Francisco en México

 

            Según la primera encíclica del papa Francisco, Evangelii Gaudium, una auténtica fe siempre implica un profundo deseo de cambiar el mundo. Tal es la fe del papa actual dentro de esa Iglesia, que quiere pobre y para los pobres. lo que implica la participación activa de los pobres en las decisiones que conciernen a su vida, como sujetos de su propio destino y autores propios, de quienes tenemos mucho que aprender. Sembradores del cambio, los llamó en el discurso a los Movimientos populares en Santa Cruz (Bolivia) el 9 de julio de 2015. En el análisis estructural de la pobreza que hace Francisco en la misma encíclica, el prinicipal diagnóstico es que la inequidad es raíz de los males sociales, porque hace una sociedad cada vez más rota y corrosiva; inequidad que es consecuencia de creencias y prejuicios que sirven de falsas justificaciones, como el elitismo, la discriminación y la idea de que la ambición es buena y la desesperación inevitable. Pero el meollo de la radicalización de esa opción por los pobres que hace el papa se encuentra en el relieve que da al hecho de que sólo puede evitarse la alienación entre teoría y realidad cuando el análisis estructural y la acción arraiguen en un contacto directo con los pobres, en quienes debemos ver la grandeza sagrada del prójimo: Es la radical espiritualidad del seguimiento de  Jesús:  Jesús quiere –nos dice en la EGque toquemos la miseria humana, que toquemos la carne sufriente de los demás. Espera que renunciemos a buscar esos cobertizos personales o comunitarios que nos permiten mantenernos a distancia del nudo de la tormenta humana, para que aceptemos de verdad entrar en contacto con la existencia concreta de los otros y conozcamos la fuerza de la ternura. Cuando lo hacemos, la vida siempre se nos complica maravillosamente y vivimos la intensa experiencia de ser pueblo, la experiencia de pertencer a su pueblo.
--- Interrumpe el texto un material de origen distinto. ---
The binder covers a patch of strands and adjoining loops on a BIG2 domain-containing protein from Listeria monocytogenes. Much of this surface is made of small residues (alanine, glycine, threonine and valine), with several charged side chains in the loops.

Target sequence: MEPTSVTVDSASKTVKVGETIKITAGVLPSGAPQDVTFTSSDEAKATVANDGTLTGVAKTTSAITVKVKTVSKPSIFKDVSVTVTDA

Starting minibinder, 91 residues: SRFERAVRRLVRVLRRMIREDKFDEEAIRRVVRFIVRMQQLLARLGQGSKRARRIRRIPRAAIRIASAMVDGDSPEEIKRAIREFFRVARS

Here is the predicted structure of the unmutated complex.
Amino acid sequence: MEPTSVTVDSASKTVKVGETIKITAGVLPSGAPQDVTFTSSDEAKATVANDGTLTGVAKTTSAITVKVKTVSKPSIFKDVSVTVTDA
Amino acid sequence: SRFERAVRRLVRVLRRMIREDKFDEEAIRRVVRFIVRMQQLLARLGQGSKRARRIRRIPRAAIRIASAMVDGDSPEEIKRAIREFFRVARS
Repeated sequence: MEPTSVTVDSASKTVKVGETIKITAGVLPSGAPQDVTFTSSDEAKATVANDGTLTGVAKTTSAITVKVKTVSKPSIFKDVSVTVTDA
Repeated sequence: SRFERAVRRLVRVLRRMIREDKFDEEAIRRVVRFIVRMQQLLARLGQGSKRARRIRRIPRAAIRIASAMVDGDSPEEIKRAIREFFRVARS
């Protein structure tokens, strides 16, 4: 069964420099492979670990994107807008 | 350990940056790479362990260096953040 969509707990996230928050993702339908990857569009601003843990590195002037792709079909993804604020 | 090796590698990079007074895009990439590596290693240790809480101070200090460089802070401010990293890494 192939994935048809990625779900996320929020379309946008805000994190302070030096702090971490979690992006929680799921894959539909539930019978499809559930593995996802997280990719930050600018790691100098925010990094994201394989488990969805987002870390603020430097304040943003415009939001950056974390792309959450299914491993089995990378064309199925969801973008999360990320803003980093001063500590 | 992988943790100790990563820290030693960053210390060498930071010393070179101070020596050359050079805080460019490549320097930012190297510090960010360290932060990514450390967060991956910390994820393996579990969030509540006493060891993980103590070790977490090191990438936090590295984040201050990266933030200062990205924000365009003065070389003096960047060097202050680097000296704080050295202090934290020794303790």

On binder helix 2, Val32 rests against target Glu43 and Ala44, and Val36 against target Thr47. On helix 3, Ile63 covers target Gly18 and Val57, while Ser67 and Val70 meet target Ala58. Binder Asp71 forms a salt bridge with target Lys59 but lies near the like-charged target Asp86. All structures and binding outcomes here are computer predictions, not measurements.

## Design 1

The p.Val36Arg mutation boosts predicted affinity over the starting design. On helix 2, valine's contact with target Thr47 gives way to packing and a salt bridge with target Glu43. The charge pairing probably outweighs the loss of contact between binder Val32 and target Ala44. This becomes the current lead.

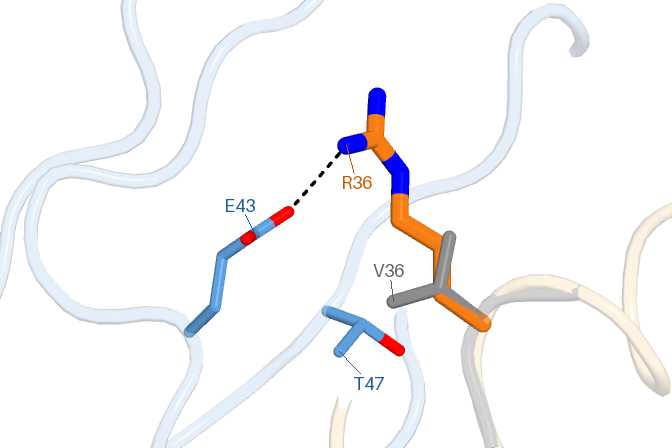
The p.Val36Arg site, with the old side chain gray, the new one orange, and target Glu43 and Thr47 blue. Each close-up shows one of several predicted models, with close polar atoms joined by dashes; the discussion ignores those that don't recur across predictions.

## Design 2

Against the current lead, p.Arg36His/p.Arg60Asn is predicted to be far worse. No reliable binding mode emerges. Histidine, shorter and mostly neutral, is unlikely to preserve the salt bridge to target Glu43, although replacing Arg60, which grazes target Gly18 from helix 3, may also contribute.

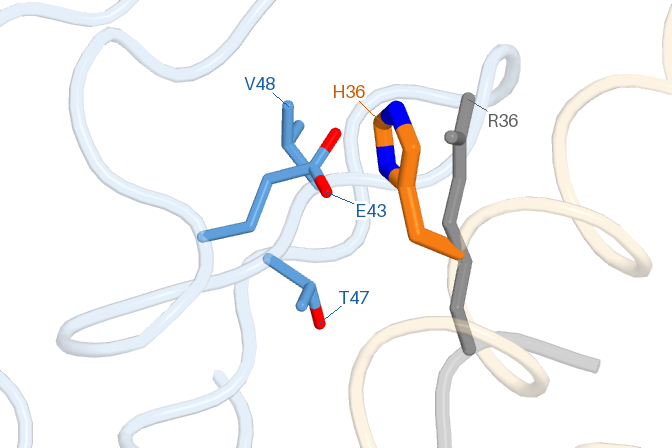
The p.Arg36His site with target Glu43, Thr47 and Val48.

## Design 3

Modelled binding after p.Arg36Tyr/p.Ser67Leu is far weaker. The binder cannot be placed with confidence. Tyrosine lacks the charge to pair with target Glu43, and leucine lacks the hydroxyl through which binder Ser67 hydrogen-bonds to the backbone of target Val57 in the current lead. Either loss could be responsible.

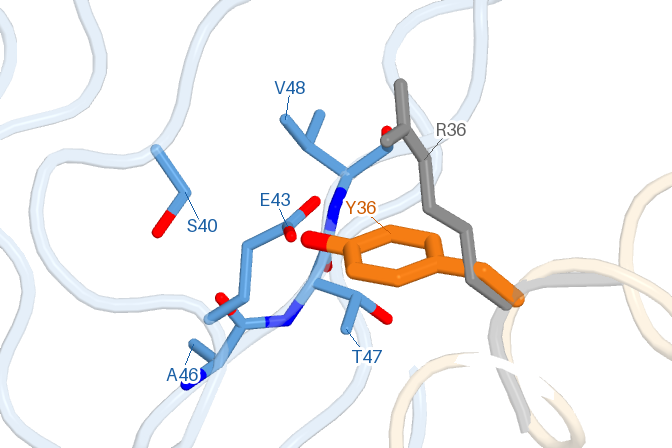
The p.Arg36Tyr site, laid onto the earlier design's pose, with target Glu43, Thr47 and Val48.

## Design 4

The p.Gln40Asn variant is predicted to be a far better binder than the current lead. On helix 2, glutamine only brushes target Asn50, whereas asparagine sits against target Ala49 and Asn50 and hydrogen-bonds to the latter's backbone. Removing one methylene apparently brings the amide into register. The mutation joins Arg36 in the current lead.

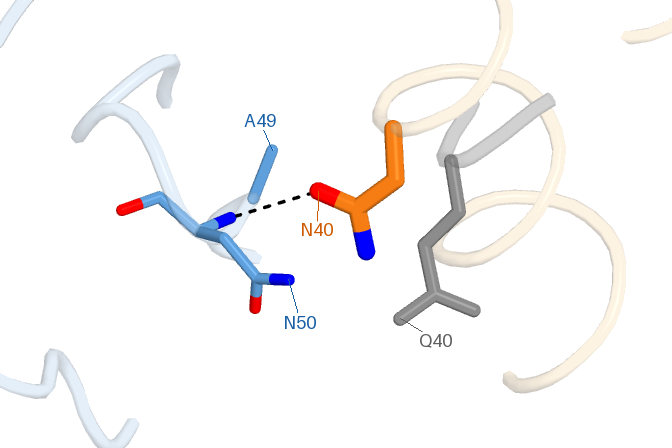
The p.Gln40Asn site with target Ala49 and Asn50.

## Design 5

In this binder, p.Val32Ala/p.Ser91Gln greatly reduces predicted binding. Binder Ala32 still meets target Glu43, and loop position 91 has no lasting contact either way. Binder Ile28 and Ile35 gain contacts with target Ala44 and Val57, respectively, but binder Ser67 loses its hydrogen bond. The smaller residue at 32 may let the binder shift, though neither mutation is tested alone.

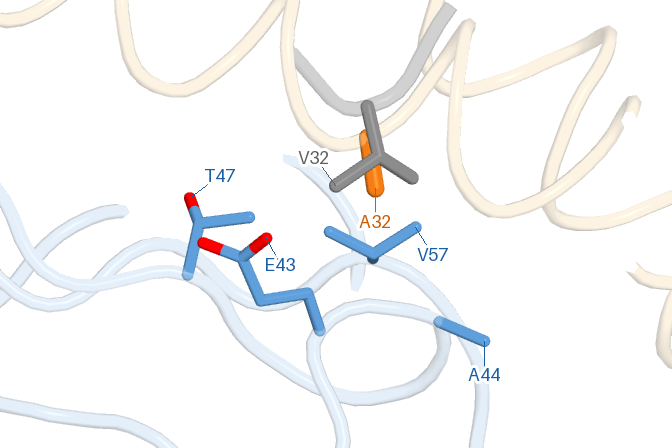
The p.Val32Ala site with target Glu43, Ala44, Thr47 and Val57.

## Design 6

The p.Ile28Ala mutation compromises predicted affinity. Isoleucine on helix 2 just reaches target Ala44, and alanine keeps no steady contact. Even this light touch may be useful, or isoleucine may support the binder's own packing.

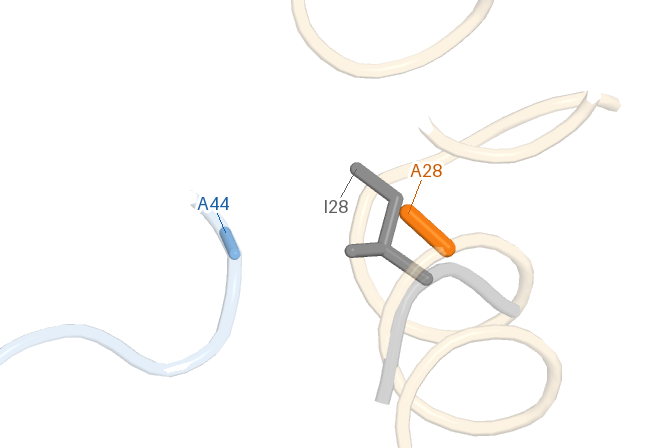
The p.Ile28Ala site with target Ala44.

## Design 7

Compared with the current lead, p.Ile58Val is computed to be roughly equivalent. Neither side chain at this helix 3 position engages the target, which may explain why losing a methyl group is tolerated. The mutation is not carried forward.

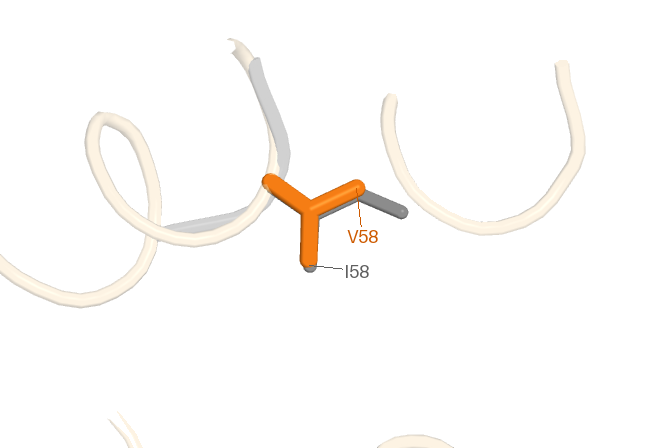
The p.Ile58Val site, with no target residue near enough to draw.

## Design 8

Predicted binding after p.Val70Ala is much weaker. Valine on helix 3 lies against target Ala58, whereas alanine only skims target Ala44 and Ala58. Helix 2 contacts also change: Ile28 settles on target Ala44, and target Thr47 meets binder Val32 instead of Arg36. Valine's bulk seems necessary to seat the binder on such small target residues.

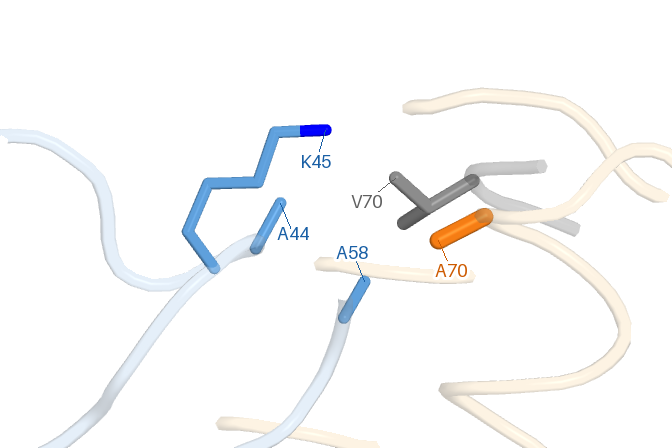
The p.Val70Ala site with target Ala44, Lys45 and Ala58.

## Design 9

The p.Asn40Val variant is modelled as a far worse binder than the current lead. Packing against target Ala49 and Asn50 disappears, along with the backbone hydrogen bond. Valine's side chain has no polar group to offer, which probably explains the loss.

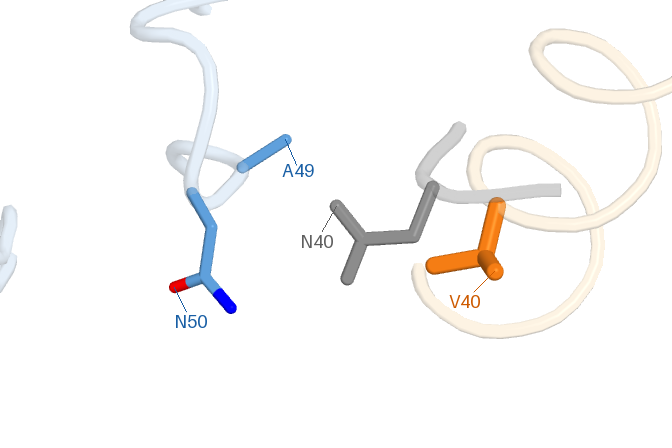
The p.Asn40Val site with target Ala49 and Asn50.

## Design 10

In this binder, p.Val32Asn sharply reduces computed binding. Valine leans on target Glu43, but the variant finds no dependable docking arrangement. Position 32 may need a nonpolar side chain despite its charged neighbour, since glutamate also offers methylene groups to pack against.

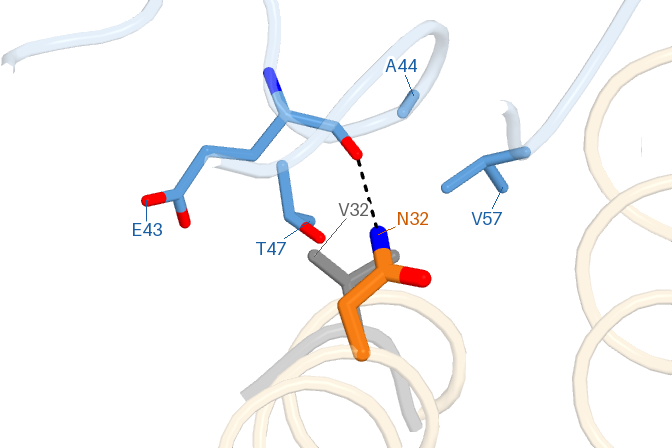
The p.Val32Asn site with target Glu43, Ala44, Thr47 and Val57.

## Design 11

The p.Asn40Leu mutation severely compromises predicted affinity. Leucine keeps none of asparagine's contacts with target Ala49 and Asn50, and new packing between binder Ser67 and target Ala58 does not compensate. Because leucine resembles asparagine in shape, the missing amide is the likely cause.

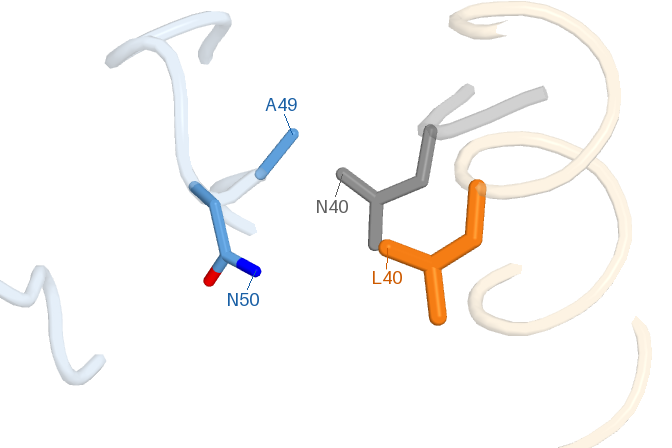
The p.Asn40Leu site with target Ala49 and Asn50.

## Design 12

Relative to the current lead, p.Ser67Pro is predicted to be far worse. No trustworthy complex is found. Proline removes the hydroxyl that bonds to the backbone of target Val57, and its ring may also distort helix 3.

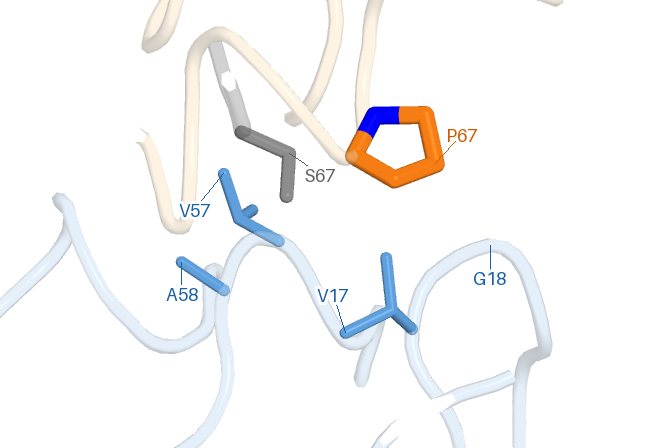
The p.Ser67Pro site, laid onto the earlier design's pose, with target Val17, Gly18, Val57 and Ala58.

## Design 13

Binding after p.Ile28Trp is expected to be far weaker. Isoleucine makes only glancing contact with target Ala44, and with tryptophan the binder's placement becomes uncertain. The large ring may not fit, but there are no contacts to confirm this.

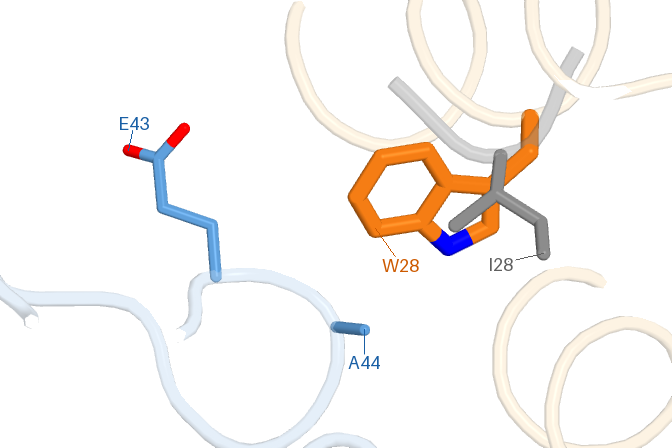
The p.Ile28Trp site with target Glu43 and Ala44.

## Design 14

Francisco está convencido de que sólo apoyándonos en esa cercanía real y cordial, podremos  acompañar adecuadamente a los pobres en su sendero de liberación. El teólogo y cardenal alemán Kasper interpreta esta convicción como una mística de coexistencia y encuentro, que constituye un cambio de paradigma en cuanto al método.- Sólo teniendo todo esto en cuenta podremos entender el viaje del papa a México y a todos los países pobres que visita y no nos perdernos en anécdotas y en superficialidades.